On the other hand, some people tend to be too slow to use the term genocide, especially when its use would require them to take action in defense of thousands of human lives:

Sudan's foreign minister has rejected a U.S. Congressional declaration that bloodletting in the country's western region of Darfur amounts to genocide. Foreign Minister Mustafa Osman Ismail insisted his government was doing all it can to end the conflict in Darfur which so far has killed 30,000 people and forced a million to flee. ...

U.N. Secretary General Kofi Annan said last month he was not ready to describe the situation in Darfur "as genocide or ethnic cleansing" but he did call it "a tragic humanitarian situation" and raised the possibility of international intervention.

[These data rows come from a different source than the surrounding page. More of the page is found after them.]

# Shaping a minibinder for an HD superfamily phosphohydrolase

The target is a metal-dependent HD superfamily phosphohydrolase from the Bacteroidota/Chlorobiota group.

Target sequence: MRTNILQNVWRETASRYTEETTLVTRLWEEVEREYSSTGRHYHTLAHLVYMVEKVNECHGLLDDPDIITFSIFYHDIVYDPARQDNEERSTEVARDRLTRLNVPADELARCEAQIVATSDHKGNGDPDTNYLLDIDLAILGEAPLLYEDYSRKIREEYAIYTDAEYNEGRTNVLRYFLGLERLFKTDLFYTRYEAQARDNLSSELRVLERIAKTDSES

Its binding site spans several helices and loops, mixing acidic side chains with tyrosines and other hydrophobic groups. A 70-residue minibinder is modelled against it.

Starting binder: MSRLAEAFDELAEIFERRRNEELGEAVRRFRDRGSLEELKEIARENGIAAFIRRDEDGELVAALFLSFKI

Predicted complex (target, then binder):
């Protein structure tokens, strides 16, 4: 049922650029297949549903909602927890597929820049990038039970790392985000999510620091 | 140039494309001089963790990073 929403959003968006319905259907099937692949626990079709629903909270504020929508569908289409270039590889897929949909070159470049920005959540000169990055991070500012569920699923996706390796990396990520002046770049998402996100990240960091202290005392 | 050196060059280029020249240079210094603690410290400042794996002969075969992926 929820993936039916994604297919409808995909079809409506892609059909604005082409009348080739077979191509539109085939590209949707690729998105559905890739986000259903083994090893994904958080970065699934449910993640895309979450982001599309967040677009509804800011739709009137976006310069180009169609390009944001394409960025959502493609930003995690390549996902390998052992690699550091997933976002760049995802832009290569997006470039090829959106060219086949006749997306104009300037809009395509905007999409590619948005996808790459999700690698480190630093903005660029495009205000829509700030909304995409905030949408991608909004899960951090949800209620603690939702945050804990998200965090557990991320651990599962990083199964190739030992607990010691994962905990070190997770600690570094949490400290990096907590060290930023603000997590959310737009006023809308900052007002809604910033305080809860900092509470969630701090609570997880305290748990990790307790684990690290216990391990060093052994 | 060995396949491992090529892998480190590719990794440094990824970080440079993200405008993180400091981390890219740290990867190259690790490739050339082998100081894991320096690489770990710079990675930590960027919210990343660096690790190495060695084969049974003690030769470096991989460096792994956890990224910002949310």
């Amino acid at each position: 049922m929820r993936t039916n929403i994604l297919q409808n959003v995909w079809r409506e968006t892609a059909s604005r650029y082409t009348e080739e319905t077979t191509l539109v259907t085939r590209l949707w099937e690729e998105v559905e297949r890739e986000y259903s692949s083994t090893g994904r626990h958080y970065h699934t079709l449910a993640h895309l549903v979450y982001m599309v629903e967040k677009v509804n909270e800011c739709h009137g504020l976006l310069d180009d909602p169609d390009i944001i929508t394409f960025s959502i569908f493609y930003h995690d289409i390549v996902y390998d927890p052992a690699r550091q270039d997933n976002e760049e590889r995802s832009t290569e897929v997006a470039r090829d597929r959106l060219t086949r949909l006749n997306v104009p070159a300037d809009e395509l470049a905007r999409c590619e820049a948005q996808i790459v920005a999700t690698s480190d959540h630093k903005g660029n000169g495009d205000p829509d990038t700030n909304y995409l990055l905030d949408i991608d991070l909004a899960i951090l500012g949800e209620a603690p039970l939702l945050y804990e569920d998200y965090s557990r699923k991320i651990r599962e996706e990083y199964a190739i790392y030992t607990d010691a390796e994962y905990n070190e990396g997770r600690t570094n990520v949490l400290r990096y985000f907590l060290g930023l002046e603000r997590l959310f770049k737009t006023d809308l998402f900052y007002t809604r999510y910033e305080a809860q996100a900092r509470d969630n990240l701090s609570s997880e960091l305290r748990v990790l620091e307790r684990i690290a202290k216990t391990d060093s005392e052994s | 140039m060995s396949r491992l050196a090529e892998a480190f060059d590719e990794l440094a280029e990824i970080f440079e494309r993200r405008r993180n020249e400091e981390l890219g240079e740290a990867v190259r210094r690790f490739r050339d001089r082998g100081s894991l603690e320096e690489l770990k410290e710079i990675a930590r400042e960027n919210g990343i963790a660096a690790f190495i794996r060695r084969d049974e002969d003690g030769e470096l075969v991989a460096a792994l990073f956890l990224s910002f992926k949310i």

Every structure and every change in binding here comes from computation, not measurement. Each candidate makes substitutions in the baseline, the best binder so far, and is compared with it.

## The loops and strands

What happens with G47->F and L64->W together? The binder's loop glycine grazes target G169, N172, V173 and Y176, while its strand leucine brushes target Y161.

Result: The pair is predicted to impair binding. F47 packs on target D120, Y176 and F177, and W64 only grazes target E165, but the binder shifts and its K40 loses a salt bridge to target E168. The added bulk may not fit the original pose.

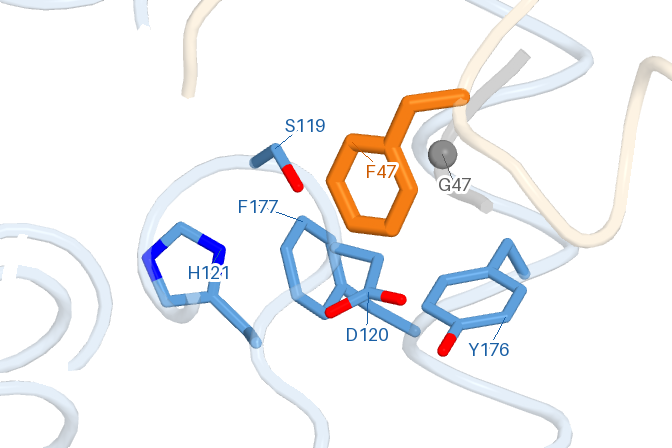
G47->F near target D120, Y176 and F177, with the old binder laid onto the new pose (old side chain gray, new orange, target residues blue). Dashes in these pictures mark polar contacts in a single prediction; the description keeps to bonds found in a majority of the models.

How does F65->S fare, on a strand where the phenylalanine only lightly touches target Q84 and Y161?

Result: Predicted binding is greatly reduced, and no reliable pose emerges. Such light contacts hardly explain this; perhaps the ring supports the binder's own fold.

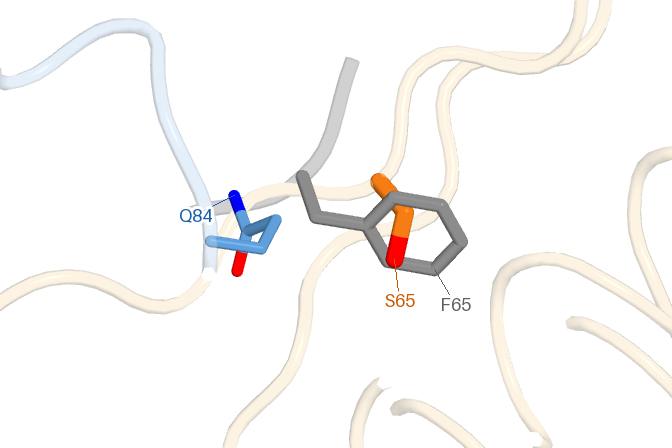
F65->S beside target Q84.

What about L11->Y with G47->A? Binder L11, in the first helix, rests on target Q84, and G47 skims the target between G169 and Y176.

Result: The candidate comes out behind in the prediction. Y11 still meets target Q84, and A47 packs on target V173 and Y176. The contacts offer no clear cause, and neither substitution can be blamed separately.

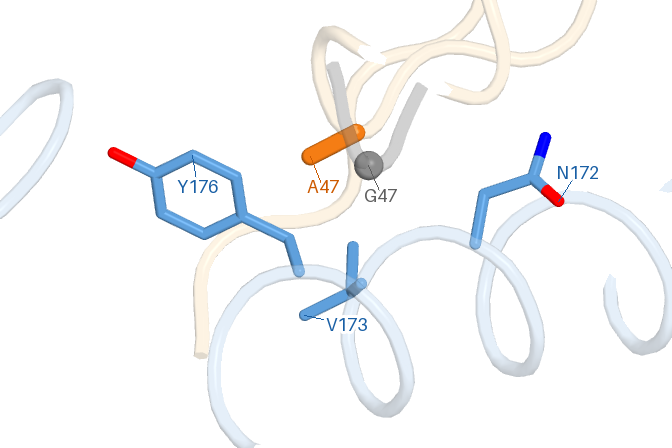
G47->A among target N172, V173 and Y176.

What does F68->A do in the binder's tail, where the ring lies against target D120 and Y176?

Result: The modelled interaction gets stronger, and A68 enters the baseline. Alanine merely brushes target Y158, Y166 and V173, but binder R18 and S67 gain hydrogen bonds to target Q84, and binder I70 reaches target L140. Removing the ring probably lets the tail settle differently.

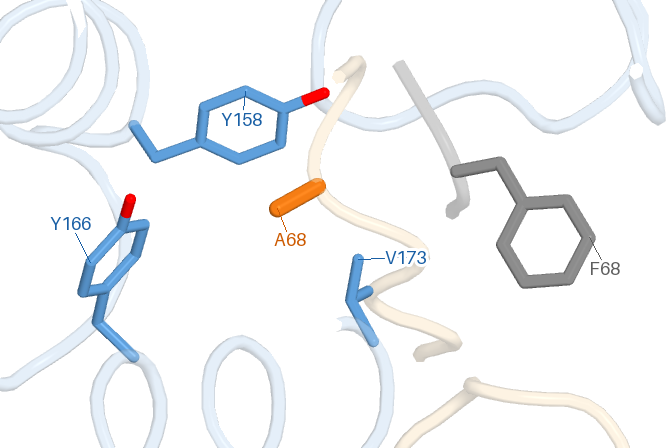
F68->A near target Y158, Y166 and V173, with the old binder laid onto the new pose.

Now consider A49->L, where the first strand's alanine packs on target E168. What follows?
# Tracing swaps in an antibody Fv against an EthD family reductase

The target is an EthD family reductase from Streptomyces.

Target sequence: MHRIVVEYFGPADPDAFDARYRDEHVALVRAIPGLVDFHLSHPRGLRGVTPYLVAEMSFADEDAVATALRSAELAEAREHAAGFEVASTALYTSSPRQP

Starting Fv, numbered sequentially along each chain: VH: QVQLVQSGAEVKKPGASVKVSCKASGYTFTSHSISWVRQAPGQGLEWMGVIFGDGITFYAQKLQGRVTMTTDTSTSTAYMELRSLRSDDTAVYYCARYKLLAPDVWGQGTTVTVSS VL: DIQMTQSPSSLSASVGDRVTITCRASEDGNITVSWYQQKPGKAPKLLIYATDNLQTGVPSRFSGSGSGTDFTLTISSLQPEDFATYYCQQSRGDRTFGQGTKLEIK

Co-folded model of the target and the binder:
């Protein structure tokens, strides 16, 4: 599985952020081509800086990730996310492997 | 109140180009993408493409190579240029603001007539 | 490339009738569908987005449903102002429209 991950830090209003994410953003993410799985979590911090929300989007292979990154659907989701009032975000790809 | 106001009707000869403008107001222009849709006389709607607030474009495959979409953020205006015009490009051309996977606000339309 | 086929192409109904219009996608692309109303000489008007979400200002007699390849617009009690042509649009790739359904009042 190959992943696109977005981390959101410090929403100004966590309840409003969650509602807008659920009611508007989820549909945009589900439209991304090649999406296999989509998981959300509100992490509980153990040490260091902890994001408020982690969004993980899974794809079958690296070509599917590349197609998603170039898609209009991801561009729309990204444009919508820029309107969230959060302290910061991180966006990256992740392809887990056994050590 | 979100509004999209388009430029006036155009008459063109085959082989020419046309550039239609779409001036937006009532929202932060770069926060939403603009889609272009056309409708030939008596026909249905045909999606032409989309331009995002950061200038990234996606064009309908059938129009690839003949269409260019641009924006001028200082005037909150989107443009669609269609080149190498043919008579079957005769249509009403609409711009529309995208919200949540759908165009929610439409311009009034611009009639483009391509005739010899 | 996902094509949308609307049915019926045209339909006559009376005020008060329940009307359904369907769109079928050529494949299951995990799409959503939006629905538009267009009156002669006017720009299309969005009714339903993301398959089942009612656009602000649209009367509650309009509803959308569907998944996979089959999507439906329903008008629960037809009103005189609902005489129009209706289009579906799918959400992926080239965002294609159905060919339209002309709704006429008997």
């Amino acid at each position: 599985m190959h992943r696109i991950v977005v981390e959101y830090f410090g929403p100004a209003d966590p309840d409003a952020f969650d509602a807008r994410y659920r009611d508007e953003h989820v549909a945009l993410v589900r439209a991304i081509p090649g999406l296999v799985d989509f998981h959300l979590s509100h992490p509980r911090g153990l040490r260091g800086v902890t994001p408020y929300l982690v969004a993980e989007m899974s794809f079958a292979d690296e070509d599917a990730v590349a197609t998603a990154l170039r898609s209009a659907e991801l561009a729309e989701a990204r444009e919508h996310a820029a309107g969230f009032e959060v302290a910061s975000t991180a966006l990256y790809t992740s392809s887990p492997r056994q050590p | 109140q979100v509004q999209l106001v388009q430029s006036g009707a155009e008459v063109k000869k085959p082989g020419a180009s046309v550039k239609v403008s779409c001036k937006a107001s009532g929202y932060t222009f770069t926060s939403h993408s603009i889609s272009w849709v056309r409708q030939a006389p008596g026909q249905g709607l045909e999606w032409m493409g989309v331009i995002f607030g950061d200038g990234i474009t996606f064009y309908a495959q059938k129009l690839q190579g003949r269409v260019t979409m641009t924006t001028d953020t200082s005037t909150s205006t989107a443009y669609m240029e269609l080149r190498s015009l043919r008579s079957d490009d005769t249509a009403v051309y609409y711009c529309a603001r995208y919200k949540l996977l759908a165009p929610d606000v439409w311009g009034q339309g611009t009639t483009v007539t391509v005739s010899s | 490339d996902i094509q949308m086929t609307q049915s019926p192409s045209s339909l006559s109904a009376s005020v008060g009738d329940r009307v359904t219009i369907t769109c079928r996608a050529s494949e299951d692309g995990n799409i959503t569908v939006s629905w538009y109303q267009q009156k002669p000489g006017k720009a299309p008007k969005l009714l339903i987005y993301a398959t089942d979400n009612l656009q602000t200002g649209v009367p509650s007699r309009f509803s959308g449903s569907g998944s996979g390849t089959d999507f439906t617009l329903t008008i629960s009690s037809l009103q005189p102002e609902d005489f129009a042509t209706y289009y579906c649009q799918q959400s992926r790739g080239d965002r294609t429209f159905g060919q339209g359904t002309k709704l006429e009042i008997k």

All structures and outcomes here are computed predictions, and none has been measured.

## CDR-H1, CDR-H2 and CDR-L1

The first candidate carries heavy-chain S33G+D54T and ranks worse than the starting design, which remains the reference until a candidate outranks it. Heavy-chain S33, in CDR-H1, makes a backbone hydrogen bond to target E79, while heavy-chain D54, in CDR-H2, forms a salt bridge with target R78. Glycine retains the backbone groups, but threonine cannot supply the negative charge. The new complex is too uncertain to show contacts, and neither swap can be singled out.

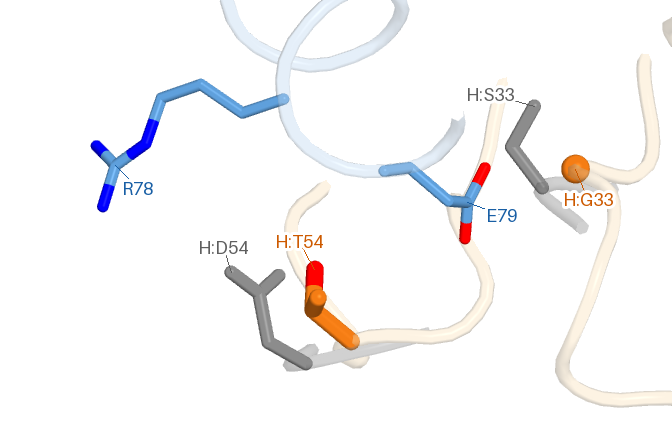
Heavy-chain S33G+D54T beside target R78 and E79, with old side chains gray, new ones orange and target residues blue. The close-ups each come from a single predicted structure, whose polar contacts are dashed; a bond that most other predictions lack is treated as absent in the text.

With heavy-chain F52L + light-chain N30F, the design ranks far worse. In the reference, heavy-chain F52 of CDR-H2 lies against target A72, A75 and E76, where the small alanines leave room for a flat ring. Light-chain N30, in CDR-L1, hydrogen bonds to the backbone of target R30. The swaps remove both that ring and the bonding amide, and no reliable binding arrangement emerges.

Arab militias have killed up to 30,000 people in Darfur, most of them black Africans, and driven over one million from their homes since the conflict began last year.

By any standard of the word, what is happening in Darfur is most certainly a genocide, and we should insist that the UN start applying that term. However, again, the Congressional Black Caucus seemed highly antagonistic in applying the term to the situation in Iraq, when Kurds and Arabs were the victims. Where were their protests in front of Iraqi delegations to the UN (Iraq had no embassy in the US)? I only recall their protests on behalf of a genocidal tyrant, insisting that we had no business removing Saddam, as he was no danger to the US. Well, neither are the Sudanese, and using the same criteria, even less so. They aren't gathering billions of dollars by a UN-approved and administered kickback scheme, and they weren't actively pursuing chemical, biological, or nuclear weapons. And Saddam killed a lot more people in his genocidal ambitions.

I suppose it's too much to ask for consistency, but it makes me awfully cynical about the CBC and their concern for humanity.